**YOUR INSTRUCTIONS**
Pull every line holding the word "variant" out of the data and copy it.

**PROVIDED ENTRIES**
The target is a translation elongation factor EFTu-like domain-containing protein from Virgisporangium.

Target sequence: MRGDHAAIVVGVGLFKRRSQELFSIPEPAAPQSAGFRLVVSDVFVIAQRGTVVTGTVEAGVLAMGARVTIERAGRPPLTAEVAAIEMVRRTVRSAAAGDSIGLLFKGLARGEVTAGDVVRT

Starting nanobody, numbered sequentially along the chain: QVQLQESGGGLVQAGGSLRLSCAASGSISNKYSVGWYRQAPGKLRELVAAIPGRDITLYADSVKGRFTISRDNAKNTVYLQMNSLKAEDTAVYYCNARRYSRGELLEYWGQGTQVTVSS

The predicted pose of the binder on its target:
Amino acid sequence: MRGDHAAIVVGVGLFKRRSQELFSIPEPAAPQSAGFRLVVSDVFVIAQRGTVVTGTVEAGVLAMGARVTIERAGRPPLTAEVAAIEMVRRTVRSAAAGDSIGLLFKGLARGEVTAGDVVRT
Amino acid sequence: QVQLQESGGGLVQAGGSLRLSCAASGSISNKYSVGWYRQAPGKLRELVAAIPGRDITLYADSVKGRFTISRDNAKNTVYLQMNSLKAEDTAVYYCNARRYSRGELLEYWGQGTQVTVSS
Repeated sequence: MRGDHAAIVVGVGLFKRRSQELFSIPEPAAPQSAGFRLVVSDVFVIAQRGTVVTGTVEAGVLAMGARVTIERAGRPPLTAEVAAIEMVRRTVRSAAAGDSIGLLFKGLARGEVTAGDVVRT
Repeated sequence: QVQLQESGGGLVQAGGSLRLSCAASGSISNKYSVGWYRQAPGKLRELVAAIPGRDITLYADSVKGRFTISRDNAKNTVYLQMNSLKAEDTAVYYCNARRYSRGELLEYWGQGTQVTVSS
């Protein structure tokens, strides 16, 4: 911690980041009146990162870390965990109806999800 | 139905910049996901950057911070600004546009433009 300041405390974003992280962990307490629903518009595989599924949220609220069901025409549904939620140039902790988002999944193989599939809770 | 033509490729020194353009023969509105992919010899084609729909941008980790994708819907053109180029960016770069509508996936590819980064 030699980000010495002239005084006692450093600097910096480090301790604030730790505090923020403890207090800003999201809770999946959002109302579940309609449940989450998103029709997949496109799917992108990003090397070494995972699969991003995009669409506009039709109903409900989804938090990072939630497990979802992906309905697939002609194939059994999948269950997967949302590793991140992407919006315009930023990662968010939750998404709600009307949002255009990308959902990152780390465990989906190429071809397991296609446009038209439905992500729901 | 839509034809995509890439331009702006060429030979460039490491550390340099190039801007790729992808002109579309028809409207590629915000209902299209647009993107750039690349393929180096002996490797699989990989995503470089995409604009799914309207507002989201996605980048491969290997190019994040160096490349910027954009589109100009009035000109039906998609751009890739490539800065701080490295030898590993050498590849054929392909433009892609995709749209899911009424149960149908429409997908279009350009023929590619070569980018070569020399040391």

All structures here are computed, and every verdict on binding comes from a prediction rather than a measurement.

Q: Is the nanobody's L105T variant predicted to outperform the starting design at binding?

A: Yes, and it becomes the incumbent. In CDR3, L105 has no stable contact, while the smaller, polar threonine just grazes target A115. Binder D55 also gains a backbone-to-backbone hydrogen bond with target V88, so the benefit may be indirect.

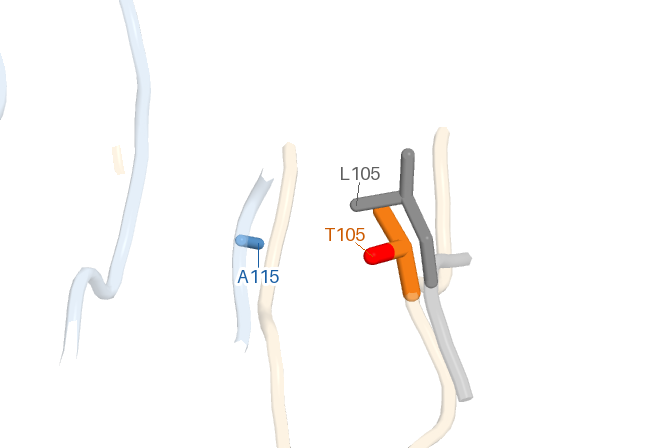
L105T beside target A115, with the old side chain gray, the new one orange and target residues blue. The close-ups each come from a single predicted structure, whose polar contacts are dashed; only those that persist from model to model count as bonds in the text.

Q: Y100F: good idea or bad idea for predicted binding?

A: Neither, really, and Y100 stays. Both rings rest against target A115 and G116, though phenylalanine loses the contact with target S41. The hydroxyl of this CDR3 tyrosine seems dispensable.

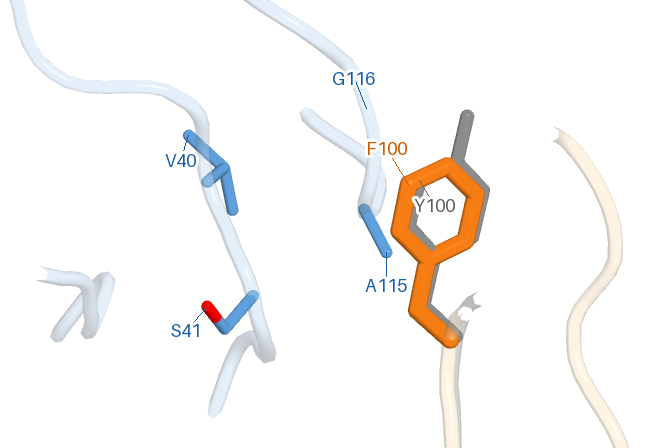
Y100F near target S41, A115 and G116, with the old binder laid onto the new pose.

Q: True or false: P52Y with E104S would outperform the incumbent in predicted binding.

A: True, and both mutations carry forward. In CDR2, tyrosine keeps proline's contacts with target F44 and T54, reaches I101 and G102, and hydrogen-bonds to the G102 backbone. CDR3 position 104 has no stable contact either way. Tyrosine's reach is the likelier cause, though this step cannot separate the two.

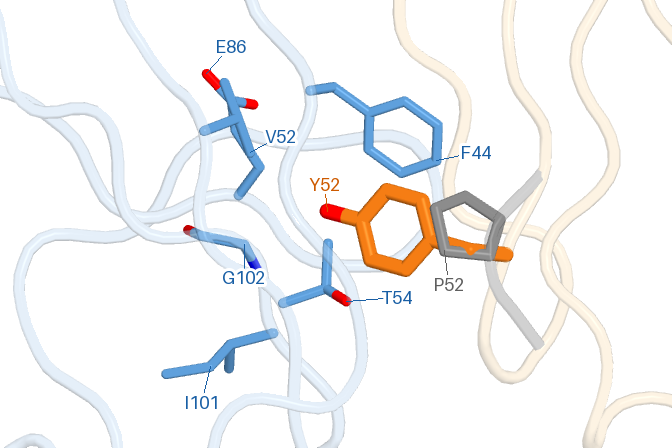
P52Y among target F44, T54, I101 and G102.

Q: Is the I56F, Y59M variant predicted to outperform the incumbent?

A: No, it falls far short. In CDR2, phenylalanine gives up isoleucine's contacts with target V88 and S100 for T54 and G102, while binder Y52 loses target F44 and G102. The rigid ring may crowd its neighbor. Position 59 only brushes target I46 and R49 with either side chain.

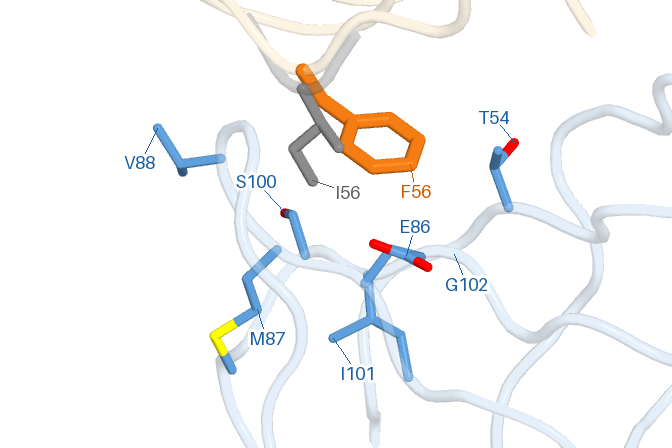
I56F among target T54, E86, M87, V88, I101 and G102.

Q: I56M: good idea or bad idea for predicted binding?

**EXPECTED OUTPUT**
Q: Is the nanobody's L105T variant predicted to outperform the starting design at binding?
Q: Is the I56F, Y59M variant predicted to outperform the incumbent?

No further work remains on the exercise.